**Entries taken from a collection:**
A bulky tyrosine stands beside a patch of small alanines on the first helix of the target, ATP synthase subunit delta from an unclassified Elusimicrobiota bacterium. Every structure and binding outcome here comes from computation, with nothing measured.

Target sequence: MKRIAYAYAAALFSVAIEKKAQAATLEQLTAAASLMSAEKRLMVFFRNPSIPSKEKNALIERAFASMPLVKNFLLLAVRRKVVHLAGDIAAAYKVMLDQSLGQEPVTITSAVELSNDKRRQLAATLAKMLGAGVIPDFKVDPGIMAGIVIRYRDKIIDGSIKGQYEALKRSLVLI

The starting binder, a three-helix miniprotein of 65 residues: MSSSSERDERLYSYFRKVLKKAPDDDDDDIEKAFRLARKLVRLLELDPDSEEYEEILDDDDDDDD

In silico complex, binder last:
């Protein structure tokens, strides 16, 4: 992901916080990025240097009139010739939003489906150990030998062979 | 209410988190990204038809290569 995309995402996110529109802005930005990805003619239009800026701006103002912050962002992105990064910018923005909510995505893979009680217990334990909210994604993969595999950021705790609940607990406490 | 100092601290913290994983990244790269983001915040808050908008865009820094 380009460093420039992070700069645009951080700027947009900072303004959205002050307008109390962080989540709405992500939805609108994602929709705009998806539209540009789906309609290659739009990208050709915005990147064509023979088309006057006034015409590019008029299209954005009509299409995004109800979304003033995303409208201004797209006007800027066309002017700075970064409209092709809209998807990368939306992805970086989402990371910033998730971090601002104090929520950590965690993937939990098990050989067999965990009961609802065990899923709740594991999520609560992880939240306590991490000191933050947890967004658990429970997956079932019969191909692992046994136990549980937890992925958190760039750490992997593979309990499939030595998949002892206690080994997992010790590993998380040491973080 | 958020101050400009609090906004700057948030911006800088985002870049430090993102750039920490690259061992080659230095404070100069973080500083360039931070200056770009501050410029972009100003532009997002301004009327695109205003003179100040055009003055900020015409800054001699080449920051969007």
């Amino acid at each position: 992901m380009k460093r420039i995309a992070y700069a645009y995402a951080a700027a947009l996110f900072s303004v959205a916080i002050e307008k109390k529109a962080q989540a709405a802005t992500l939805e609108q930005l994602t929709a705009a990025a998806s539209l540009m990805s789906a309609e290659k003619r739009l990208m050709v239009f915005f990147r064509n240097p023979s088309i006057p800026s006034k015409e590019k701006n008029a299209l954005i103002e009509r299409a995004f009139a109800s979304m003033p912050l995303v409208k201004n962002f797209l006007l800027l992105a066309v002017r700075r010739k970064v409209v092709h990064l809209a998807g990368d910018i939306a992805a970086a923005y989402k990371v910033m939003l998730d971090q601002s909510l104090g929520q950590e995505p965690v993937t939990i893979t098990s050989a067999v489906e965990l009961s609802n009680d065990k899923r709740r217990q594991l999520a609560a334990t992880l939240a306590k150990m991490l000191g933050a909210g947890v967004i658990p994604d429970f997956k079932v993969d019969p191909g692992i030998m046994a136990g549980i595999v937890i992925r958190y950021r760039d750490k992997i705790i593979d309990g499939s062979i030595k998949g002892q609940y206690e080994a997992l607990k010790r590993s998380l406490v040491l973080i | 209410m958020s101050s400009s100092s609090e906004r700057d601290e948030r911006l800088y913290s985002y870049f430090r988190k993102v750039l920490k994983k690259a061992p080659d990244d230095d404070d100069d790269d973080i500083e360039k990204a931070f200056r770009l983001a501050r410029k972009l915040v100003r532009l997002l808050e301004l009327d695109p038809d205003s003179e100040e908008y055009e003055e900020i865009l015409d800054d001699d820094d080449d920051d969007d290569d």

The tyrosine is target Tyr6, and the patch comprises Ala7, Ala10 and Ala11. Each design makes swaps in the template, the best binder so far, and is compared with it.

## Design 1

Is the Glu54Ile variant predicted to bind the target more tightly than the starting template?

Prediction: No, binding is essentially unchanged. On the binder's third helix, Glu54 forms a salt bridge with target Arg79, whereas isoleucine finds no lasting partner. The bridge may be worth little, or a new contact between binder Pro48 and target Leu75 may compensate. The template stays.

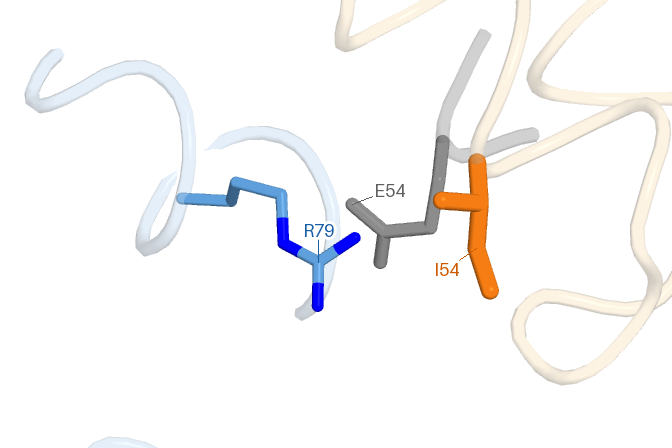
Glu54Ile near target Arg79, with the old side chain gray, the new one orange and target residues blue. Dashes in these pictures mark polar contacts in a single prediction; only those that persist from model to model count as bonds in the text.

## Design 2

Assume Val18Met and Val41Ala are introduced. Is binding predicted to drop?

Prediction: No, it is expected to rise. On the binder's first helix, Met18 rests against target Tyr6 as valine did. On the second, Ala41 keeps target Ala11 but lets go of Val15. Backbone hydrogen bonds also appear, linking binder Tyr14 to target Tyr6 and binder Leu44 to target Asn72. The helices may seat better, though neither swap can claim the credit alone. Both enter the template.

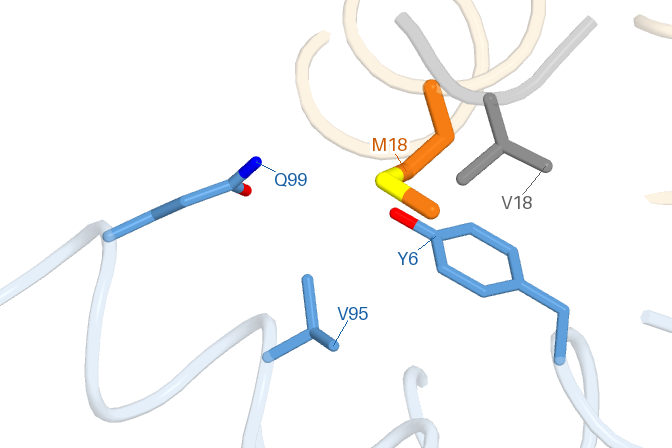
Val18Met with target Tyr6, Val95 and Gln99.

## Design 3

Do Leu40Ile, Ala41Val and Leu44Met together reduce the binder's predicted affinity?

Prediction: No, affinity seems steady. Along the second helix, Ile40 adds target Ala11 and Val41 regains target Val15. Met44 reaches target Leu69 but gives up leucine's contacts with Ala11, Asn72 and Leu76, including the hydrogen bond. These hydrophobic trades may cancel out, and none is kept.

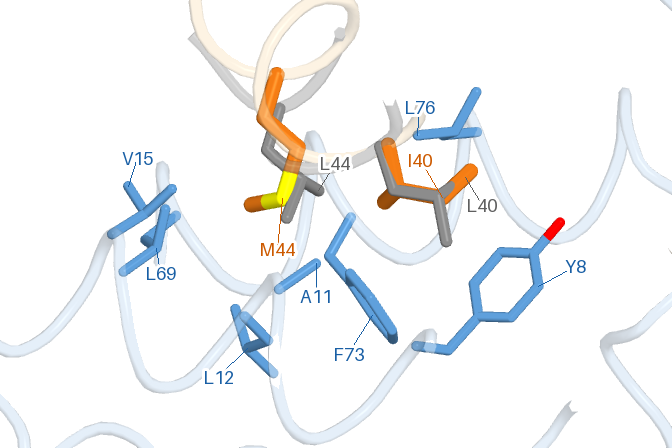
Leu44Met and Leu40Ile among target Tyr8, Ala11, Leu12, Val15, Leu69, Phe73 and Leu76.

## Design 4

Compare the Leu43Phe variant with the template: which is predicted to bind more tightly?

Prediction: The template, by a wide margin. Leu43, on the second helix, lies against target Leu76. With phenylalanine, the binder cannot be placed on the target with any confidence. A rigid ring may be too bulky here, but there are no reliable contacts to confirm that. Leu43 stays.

* * *

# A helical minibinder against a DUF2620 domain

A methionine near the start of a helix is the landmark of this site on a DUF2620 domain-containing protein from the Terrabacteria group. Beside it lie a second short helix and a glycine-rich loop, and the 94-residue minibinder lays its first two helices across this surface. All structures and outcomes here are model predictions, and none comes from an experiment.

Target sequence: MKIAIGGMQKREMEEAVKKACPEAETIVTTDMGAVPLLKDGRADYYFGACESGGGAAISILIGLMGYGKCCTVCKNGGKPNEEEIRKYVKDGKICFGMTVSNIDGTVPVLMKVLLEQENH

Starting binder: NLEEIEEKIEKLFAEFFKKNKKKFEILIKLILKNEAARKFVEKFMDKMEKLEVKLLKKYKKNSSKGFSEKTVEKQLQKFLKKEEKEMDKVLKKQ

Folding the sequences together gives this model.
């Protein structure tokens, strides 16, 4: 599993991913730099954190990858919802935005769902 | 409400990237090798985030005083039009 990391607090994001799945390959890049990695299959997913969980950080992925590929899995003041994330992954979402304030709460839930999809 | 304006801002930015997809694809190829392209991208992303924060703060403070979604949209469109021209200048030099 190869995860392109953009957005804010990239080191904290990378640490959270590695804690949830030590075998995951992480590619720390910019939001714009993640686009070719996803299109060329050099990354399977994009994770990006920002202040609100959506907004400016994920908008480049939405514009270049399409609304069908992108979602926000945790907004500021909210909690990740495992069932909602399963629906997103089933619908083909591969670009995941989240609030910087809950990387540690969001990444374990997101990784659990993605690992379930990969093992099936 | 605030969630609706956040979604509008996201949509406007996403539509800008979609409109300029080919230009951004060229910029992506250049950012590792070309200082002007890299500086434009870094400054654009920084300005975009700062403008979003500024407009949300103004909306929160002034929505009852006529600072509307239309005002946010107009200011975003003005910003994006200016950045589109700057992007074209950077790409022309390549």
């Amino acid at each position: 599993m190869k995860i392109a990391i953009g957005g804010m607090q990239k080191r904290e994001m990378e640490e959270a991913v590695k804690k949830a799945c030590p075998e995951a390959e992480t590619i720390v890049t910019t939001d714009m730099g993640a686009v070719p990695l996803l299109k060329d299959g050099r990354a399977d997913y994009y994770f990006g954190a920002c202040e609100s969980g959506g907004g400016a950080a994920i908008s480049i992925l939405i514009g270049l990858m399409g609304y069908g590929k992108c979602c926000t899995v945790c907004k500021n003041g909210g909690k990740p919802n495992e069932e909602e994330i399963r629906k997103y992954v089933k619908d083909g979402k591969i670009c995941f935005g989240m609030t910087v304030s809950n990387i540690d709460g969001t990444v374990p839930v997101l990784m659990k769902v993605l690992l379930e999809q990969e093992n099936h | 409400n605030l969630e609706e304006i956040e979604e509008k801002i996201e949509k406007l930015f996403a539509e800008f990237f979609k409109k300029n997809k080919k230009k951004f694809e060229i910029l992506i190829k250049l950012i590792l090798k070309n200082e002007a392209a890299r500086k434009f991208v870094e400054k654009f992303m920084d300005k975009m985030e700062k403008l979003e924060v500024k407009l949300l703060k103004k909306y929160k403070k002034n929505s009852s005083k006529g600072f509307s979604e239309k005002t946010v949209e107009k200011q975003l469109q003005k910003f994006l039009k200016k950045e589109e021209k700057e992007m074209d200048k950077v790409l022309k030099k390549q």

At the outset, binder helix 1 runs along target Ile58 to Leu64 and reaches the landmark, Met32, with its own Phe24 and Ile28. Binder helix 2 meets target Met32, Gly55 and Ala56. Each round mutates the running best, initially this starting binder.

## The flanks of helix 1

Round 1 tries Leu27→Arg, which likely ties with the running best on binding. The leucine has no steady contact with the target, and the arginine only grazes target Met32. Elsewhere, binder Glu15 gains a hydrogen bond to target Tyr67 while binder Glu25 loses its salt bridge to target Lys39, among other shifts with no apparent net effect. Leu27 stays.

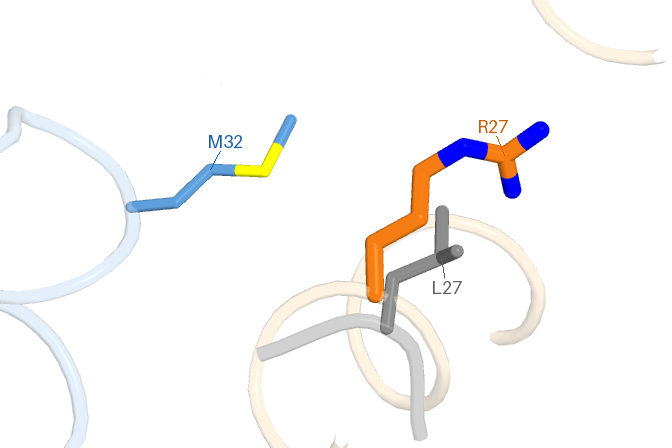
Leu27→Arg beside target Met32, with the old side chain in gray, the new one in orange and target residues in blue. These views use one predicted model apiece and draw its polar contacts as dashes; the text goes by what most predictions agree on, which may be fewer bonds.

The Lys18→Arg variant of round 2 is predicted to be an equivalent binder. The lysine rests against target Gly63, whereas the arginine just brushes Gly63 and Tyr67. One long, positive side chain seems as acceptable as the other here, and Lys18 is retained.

**What the task requires:**
In the entries above, find each line with the word "none" and copy it.

**Result below:**
Prediction: No, affinity seems steady. Along the second helix, Ile40 adds target Ala11 and Val41 regains target Val15. Met44 reaches target Leu69 but gives up leucine's contacts with Ala11, Asn72 and Leu76, including the hydrogen bond. These hydrophobic trades may cancel out, and none is kept.
A methionine near the start of a helix is the landmark of this site on a DUF2620 domain-containing protein from the Terrabacteria group. Beside it lie a second short helix and a glycine-rich loop, and the 94-residue minibinder lays its first two helices across this surface. All structures and outcomes here are model predictions, and none comes from an experiment.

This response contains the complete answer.